In placer mining, freely occurring gold is found in deposits of sand and gravel from which it can be easily separated by simple physical methods. The sand and gravel are suspended in moving water; the much heavier metal sinks to the bottom and is separated by hand. 
Vein, or lode mining, is the most important of all gold recovery methods.
The gold in the veins can be in many different forms like nuggets or sheets, or in gold compounds. 
In recovering gold from vein ore, the ore is first crushed in rod or ball mills. In this process the ore is crushed to a powdery substance from which the gold can be extracted by gravity separation. 
The gold dust then goes into the cyanidation mill, where it is dissolved out into a solution (the technique was pioneered by MacArthur and Forrest). The gold is recovered from this solution either by the more traditional method of adding zinc dust, which has the effect of taking gold's place, allowing it to be precipitated out, or, increasingly, by the modern technique of carbon-in-pulp. 
The next stage is smelting. The gold is heated in a furnace with silica, borax and soda ash which soaks up most of the impurities, forming a slag which rises to the top of the furnace while the heavier gold settles to the bottom. This gold is poured into dor bars that are shipped from the mine to be refined.
The last step of the purification is by electrolysis if higher purity is needed or platinum group metal contaminants are present. The Wohlwill electrolytic process gives 99.9% purity. 

MacArthur-Forrest Process 

In the MacArthur Forrest process the ore is crushed to a fine powder and circulated through tanks containing a weak solution of cyanide, which has an affinity for gold. The solution dissolves the gold and the remaining rock pulp is filtered off.
Zinc dust added to the cyanide solution to replace the gold causes the fine specks of gold to be precipitated out and the precipitate is then refined.
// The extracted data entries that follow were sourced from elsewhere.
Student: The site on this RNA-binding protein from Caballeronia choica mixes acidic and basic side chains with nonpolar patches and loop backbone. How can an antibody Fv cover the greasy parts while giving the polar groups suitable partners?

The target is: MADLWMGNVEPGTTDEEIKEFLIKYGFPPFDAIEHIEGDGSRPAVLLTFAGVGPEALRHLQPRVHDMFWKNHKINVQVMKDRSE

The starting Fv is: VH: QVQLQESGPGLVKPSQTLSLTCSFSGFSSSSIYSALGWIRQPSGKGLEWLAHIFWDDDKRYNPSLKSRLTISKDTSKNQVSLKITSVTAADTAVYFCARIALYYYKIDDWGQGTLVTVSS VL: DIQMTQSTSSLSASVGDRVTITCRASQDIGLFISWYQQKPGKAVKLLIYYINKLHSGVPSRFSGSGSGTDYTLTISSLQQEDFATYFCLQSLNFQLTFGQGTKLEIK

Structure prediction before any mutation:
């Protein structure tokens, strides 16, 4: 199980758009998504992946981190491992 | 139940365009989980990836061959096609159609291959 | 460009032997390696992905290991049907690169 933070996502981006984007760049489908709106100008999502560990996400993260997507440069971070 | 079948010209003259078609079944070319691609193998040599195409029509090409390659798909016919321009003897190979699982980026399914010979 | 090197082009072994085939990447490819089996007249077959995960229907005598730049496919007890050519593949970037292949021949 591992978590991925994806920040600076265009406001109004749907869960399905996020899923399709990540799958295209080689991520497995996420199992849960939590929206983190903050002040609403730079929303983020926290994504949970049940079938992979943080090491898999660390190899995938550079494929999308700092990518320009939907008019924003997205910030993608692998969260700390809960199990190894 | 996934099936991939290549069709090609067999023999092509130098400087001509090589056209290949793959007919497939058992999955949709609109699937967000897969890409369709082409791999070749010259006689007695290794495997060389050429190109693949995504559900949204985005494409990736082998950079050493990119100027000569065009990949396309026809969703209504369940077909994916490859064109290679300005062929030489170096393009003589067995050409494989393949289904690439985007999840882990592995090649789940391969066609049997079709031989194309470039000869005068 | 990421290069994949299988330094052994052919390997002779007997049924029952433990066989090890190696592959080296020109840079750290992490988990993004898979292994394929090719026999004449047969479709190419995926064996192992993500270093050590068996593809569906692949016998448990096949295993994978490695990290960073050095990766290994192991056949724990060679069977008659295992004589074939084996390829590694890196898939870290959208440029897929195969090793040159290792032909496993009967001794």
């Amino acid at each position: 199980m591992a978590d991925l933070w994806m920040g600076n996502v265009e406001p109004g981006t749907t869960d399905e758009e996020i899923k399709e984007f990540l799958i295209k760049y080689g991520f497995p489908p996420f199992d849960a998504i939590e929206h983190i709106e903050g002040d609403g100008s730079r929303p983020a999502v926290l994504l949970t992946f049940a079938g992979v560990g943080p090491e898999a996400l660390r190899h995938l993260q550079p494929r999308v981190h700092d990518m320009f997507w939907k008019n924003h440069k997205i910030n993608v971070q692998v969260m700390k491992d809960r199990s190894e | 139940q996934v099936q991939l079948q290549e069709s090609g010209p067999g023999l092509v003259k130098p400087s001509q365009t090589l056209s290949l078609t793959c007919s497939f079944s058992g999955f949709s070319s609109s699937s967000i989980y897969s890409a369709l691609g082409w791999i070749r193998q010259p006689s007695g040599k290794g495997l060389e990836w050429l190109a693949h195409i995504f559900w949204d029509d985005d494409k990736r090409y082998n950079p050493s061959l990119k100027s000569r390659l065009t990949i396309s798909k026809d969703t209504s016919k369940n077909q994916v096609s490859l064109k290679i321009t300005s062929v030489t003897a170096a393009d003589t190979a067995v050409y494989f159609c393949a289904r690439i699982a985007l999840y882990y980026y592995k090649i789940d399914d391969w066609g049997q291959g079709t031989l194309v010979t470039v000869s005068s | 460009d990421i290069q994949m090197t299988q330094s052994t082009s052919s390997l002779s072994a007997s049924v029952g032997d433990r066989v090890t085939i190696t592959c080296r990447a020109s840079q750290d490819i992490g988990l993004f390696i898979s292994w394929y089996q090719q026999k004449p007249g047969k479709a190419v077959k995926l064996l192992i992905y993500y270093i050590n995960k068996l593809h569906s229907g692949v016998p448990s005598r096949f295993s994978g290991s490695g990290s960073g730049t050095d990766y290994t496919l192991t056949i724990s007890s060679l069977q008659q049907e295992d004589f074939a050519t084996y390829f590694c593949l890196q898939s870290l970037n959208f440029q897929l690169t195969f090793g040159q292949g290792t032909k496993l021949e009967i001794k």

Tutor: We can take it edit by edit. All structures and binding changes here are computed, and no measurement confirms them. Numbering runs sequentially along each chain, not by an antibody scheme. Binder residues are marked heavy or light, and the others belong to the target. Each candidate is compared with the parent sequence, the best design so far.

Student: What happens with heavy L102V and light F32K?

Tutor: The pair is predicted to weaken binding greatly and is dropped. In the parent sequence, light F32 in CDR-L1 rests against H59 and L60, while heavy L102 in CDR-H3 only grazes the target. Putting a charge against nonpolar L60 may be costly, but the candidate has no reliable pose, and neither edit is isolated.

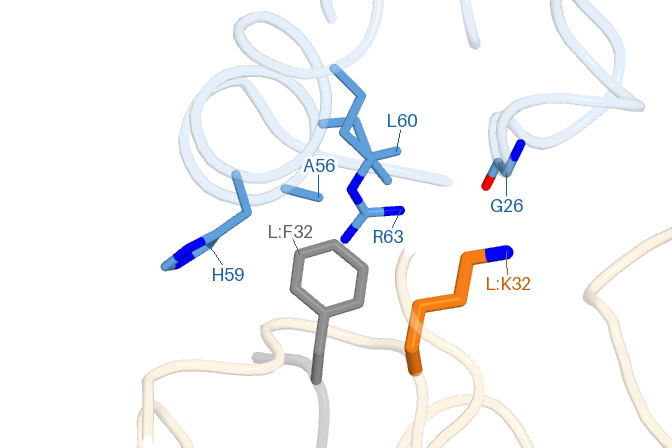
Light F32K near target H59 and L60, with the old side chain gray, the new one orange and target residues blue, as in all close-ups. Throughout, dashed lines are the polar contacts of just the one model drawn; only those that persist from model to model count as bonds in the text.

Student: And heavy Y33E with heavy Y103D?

A recovery process in which slurry of gold ore, free carbon particles and cyanide are mixed together. The solution is passed counter current through a series of tanks containing activated carbon particles.
Gold has a natural affinity for carbon and the carbon adsorbs the gold as it passes through the circuit. Loaded carbon is removed from the slurry by screening. The loaded carbon is stripped in a caustic cyanide solution under heat and pressure, prior to the recovery of the gold by electrolysis or by zinc precipitation.The carbon is treated for re-use

Wohlwill process

The electrolytic method of gold refining was first developed by Dr. Emil Wohlwill of Norddeutsche Affinerie in Hamburg in 1874.Dr. Wohlwill's process is based on the solubility of gold, but the insolubility of silver, in an electrolyte solution of gold chloride (AuCl3) in hydrochloric acid. The impure gold is cast into anodes of about 100 ounces each, which are suspended in porcelain cells, while the cathodes are thin strips of pure gold.
By passing an electric current from anode to cathode through the electrolyte solution, the anodes are gradually dissolved and the gold therein is deposited on the cathodes; any silver, which is insoluble in the electrolyte, and any platinum group metals are precipitated to the bottom of the cells. The sequence takes about two days, following which the gold-coated cathodes are removed, melted and cast into bars. The initial process can produce gold up to 999.5 fine, with further treatment bringing it up to 999.9.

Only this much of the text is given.